The defeat to Parma was the sixth Juventus league loss this season and culminates a miserable Serie A run which has seen the club win only two out of 13 games since early November. Sunday night's emphatic loss leaves Juventus in ninth place in the league, 15 points off leaders Fiorentina and 10 points away from a Champions League qualifying berth. Furthermore, last month Juventus were also eliminated from the Italian Cup by Bologna.
Such miserable Serie A form has been paralleled in the Champions League where Juventus struggled into the quarter-finals after an unimpressive autumn which saw them pick up five draws and only one win from one of the easier qualifying groups.
Perhaps, after four highly successful seasons, Juventus have merely lost their hunger and motivation. Perhaps, too, their fall from grace began as far back as last summer during the World Cup finals in France. The host country's triumph at France '98 inevitably left two key Juventus players, Frenchmen Zinedine Zidane and Didier Deschamps, physically and emotionally drained. It has come as no surprise that both men have been less than their best this season, with Deschamps looking burned out and Zidane distracted, as evidenced by Lippi's decision to occasionally drop them. Last July was important, too, because that was when Lippi decided he would leave Juventus at the end of this season and move on in search of a new challenge, perhaps with Inter Milan next season. Lippi told the Juventus inner circle of his intentions but, inevitably, his decision was soon the worst kept secret in Italian soccer. By December, he had little option but to publicly confirm the media speculation and admit his pending, end-of-season departure.

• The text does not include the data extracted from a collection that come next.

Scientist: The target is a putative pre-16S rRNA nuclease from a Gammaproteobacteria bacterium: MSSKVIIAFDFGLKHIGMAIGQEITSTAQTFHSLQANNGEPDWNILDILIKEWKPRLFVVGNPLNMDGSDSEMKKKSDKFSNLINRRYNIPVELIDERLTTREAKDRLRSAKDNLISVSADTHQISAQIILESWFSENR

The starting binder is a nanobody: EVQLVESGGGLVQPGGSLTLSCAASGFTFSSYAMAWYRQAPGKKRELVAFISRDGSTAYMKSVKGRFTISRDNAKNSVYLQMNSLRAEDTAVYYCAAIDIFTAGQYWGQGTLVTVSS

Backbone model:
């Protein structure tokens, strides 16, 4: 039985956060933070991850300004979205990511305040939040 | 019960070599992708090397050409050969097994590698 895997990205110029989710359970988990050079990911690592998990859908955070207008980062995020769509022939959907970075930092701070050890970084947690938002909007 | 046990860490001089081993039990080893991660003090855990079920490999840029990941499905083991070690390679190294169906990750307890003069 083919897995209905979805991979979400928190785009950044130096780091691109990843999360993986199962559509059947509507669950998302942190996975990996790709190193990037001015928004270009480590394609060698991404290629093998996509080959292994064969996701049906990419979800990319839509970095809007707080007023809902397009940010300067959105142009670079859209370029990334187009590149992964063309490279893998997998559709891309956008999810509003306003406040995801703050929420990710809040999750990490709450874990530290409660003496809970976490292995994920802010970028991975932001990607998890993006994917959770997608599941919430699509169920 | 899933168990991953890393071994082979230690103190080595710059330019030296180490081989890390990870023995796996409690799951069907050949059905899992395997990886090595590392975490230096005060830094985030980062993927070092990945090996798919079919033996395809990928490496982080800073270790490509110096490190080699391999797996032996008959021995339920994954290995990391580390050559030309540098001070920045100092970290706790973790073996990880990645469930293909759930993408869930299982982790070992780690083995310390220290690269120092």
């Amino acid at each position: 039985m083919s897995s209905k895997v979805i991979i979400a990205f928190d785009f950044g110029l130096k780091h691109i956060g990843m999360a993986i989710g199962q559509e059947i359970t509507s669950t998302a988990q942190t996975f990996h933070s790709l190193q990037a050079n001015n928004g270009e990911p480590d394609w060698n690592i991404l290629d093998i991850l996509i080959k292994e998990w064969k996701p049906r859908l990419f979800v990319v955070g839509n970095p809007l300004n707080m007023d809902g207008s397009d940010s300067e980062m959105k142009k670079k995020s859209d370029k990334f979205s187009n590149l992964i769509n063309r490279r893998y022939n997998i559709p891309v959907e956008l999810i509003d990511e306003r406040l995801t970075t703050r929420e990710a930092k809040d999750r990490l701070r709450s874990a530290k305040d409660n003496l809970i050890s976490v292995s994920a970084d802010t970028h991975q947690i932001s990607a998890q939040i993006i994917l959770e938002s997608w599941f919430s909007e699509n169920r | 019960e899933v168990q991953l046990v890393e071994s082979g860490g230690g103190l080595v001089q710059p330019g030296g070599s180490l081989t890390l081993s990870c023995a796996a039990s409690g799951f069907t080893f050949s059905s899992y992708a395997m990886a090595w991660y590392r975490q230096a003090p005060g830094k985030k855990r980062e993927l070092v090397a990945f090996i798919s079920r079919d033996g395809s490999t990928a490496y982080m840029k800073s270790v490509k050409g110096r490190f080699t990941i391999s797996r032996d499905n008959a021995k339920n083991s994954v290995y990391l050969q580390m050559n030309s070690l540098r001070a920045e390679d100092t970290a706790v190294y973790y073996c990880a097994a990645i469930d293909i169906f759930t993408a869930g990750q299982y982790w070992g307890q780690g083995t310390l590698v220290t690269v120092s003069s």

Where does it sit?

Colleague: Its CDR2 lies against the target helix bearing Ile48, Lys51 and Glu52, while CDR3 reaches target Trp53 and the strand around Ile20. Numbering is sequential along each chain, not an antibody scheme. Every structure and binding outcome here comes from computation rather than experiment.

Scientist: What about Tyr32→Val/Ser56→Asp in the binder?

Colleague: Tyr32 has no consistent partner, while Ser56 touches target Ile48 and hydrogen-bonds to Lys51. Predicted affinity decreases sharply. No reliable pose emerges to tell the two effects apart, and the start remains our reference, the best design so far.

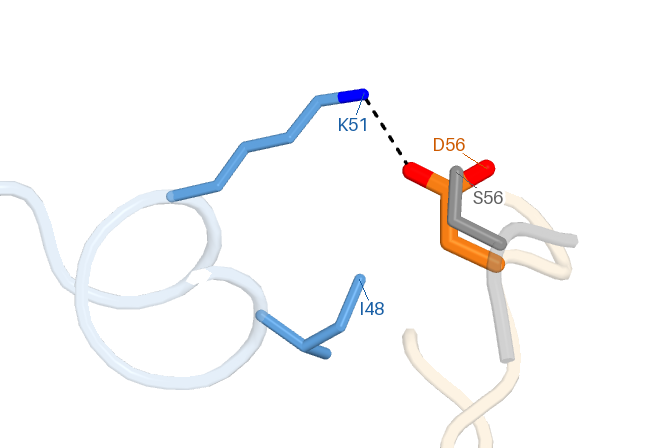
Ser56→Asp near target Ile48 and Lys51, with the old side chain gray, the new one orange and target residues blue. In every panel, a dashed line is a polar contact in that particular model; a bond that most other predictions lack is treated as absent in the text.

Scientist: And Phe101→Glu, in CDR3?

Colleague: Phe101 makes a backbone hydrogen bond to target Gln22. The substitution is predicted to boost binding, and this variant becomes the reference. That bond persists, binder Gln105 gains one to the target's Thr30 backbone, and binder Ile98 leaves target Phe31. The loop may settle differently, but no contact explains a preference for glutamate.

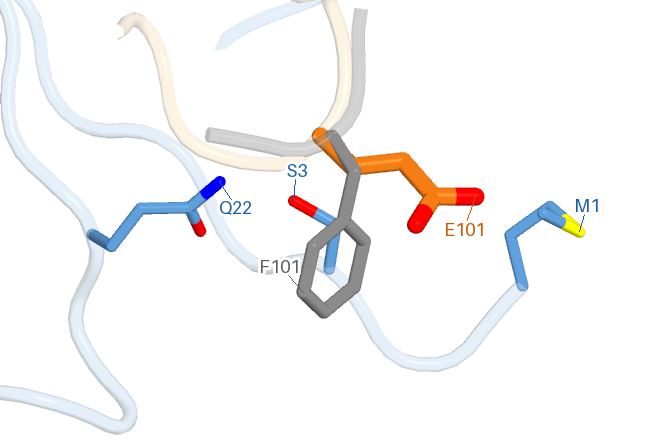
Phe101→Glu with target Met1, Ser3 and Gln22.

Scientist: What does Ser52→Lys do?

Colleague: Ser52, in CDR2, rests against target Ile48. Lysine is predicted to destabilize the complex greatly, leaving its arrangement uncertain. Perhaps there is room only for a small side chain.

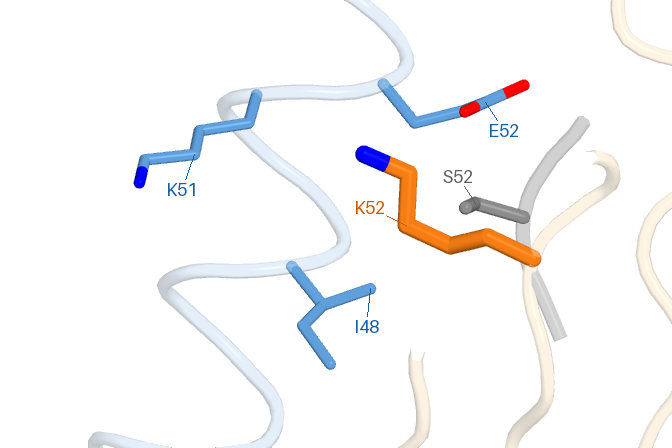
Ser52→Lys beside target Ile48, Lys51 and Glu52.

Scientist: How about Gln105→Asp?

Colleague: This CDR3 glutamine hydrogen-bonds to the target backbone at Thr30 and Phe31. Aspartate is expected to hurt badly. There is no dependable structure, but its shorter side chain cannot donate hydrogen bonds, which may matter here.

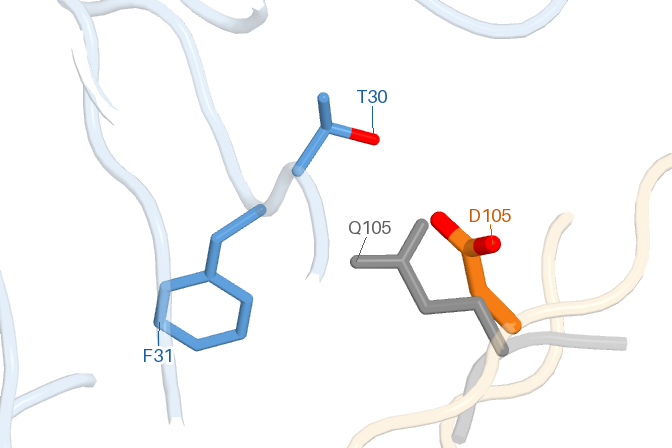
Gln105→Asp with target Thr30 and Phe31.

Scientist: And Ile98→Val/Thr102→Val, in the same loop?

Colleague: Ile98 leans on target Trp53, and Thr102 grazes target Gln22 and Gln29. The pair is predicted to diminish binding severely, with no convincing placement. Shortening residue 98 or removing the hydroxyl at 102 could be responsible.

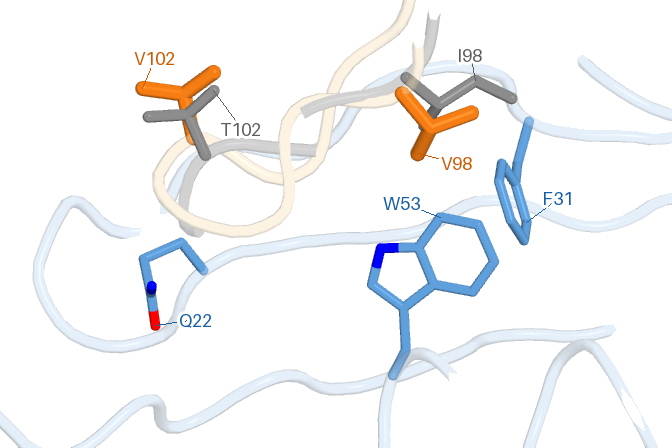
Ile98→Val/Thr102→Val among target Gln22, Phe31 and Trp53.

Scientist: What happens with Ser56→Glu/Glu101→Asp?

In other circumstances, Lippi's anticipated announcement might not have mattered a fig. However, the season begun badly for Juventus even before a ball was kicked when they were caught up in the doping allegations of AS Roma coach Zdenek Zeman. Things got worse with the left knee injury suffered by star striker Alessandro del Piero in a November Serie A game against Udinese. That injury proved more serious than initially anticipated, ruling del Piero out for the rest of the season. This has not been a happy Juventus season on the transfer front, with new purchases such as Yugoslav Zoran Mirkovic, Frenchman Jocelyn Blanchard, Croat Igor Tudor and, last month, Frenchman Thierry Henry and Argentine Juan Esnaider all falling short of the Juventus standard.
Defeats by Roma, Bologna, Lazio, Fiorentina and even Cagliari last week did not help. In and around the Juventus camp, important people started to mutter. Despite Lippi's protestations that everything was still to play for and that his side might well still end the season with a trophy (the European Cup?), fingers began to point in his direction.
On the day last month that Juventus drew 1-1 to bottom-of-the-table Venezia, honorary president Umberto Agnelli wondered if Lippi would "make it through right to the end". Lippi is no fool. He sniffed the wind and drew his own conclusions.
Where, however, do Juventus go from here? Ex-Parma coach Carlo Ancelotti had already been appointed for next season, and yesterday he agreed to take over immediately. However, like many others, Ancelotti knows only too well that Lippi is not "the problem".
Del Piero's injury, transfer mistakes, lack of motivation and sheer ill-luck are much more part of "the problem". It remains to be seen if the new man can salvage anything from the wreckage in time for a hardly impossible Champions League quarter-final tie against Greek side Olympiakos next month. Juventus are clearly down, but are they entirely out?